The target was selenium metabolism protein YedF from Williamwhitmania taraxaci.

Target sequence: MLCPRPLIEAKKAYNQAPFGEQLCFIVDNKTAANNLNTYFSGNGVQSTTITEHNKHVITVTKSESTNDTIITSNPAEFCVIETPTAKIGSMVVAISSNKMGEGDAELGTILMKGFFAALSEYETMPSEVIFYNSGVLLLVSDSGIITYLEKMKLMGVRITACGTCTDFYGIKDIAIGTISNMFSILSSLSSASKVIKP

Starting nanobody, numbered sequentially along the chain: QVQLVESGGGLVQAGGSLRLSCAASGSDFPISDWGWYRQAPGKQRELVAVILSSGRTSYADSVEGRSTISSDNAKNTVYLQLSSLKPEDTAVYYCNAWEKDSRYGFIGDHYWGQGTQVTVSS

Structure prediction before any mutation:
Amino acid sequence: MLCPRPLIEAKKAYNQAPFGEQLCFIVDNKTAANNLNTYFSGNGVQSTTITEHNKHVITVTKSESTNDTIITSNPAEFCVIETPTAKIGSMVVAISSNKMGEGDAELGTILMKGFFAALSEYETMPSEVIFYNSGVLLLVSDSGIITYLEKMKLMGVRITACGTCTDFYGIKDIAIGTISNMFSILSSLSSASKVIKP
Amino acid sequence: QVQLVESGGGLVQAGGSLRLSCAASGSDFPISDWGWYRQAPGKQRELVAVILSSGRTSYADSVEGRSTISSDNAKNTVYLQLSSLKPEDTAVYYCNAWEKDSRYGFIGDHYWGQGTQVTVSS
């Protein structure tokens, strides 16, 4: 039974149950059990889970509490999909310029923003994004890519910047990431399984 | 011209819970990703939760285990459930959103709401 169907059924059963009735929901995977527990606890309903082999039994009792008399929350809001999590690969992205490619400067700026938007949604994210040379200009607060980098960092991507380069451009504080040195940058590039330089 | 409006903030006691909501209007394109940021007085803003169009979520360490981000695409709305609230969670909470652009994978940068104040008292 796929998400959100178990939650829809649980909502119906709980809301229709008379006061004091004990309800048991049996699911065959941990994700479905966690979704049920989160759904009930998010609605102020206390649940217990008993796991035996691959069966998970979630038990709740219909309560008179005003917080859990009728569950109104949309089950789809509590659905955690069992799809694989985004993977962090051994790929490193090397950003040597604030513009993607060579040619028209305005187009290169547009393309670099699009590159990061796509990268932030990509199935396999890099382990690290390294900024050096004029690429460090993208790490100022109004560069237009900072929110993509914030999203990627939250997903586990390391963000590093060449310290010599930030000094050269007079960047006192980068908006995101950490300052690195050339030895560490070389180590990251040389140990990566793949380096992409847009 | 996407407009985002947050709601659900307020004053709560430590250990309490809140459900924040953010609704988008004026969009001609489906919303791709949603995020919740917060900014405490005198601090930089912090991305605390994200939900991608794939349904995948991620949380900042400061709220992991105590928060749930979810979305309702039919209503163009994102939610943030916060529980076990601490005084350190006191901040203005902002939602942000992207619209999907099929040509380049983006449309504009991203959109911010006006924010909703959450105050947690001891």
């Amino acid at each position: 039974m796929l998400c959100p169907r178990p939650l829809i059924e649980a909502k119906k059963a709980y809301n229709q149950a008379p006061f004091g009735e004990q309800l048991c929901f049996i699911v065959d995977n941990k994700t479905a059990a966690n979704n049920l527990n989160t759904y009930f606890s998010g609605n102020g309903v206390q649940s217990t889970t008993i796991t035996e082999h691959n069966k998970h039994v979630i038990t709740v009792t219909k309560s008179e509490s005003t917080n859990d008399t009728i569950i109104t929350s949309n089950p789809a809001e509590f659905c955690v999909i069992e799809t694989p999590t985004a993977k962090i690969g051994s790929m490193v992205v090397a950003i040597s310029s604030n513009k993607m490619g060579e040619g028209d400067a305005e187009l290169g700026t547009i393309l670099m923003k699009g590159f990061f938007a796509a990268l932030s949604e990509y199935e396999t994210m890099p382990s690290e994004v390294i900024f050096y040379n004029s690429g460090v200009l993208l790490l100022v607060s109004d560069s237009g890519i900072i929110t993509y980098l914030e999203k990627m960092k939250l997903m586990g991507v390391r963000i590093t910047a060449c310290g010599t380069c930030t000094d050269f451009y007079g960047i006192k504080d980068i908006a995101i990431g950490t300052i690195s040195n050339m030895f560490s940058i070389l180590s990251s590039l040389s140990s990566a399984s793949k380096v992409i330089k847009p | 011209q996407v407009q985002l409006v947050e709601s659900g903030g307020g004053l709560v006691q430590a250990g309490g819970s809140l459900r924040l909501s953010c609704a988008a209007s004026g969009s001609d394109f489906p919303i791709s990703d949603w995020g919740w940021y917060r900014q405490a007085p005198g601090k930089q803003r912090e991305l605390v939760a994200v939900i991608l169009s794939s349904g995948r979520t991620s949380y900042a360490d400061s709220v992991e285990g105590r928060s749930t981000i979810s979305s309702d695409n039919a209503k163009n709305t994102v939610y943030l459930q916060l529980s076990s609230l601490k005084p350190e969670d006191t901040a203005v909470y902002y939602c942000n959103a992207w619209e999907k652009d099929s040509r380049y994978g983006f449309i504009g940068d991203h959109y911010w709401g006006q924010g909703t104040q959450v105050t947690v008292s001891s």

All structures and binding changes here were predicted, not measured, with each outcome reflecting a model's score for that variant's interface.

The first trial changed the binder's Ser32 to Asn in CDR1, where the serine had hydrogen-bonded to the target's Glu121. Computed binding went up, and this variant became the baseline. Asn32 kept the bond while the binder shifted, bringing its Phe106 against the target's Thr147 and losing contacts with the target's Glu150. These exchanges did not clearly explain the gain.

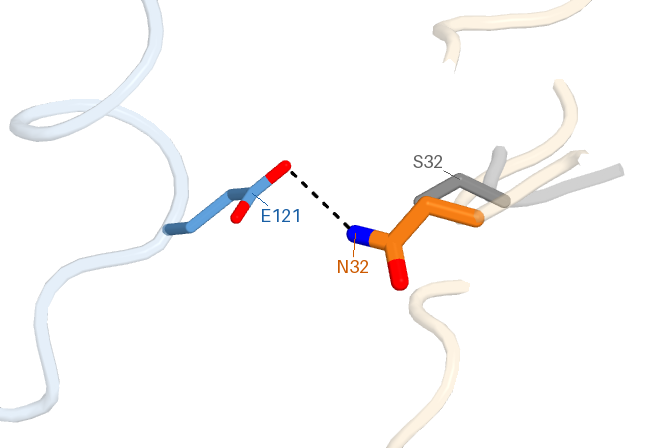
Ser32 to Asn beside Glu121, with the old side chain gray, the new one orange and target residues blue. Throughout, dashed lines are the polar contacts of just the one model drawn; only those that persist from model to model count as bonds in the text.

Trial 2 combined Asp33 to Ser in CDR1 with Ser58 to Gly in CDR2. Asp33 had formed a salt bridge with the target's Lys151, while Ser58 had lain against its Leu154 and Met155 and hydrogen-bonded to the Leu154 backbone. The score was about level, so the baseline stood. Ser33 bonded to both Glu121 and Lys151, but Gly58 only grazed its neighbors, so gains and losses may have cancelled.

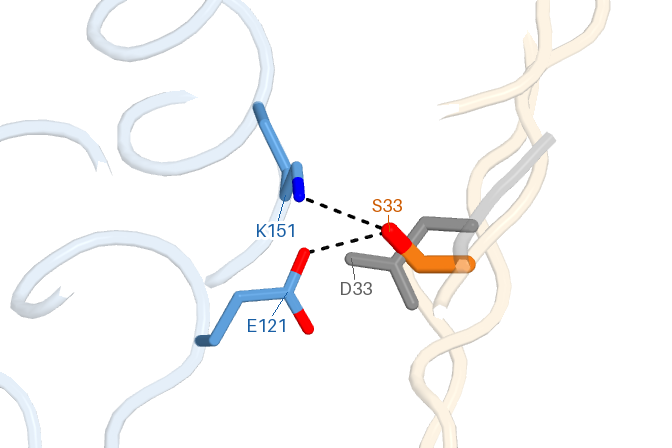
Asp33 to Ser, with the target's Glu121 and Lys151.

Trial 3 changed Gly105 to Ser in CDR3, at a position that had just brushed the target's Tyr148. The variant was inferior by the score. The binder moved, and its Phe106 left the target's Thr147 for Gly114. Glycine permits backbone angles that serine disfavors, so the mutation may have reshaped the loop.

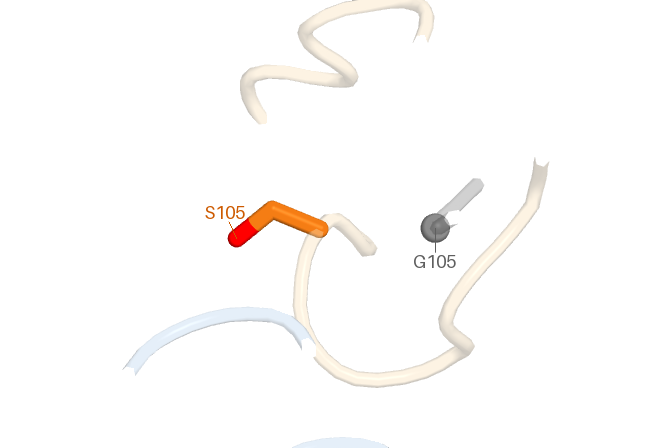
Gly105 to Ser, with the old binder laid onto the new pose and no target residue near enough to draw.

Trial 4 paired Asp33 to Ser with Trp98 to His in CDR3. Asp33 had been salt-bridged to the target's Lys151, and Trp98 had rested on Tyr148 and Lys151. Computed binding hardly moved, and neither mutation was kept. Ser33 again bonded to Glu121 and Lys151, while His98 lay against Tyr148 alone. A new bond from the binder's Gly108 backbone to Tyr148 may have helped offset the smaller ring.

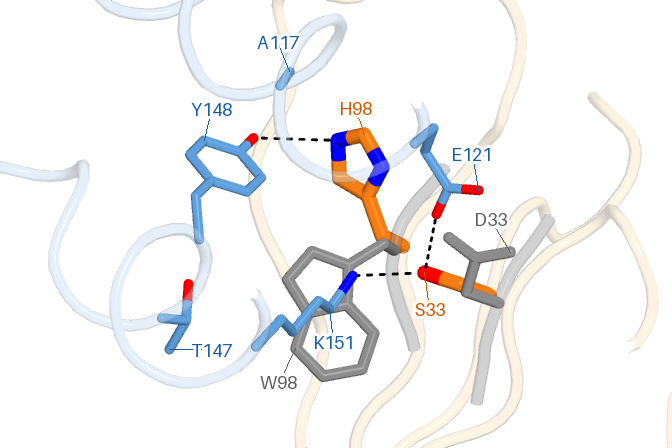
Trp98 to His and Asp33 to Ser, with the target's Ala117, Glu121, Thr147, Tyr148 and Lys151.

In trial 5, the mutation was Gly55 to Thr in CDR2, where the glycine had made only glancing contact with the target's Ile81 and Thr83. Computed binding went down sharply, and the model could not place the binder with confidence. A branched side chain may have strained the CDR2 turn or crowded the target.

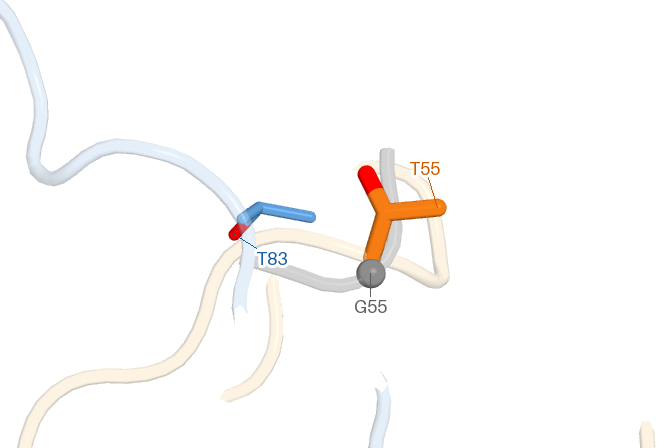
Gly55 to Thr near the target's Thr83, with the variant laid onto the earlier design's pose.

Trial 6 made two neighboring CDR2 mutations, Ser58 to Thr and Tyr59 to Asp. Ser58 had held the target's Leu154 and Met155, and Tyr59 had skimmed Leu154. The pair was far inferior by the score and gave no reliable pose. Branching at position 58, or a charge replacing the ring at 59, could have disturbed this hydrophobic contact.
────────
**Action item**
Go through the listing, find each line with the word "side", and copy it.

**Task result**
Ser32 to Asn beside Glu121, with the old side chain gray, the new one orange and target residues blue. Throughout, dashed lines are the polar contacts of just the one model drawn; only those that persist from model to model count as bonds in the text.
In trial 5, the mutation was Gly55 to Thr in CDR2, where the glycine had made only glancing contact with the target's Ile81 and Thr83. Computed binding went down sharply, and the model could not place the binder with confidence. A branched side chain may have strained the CDR2 turn or crowded the target.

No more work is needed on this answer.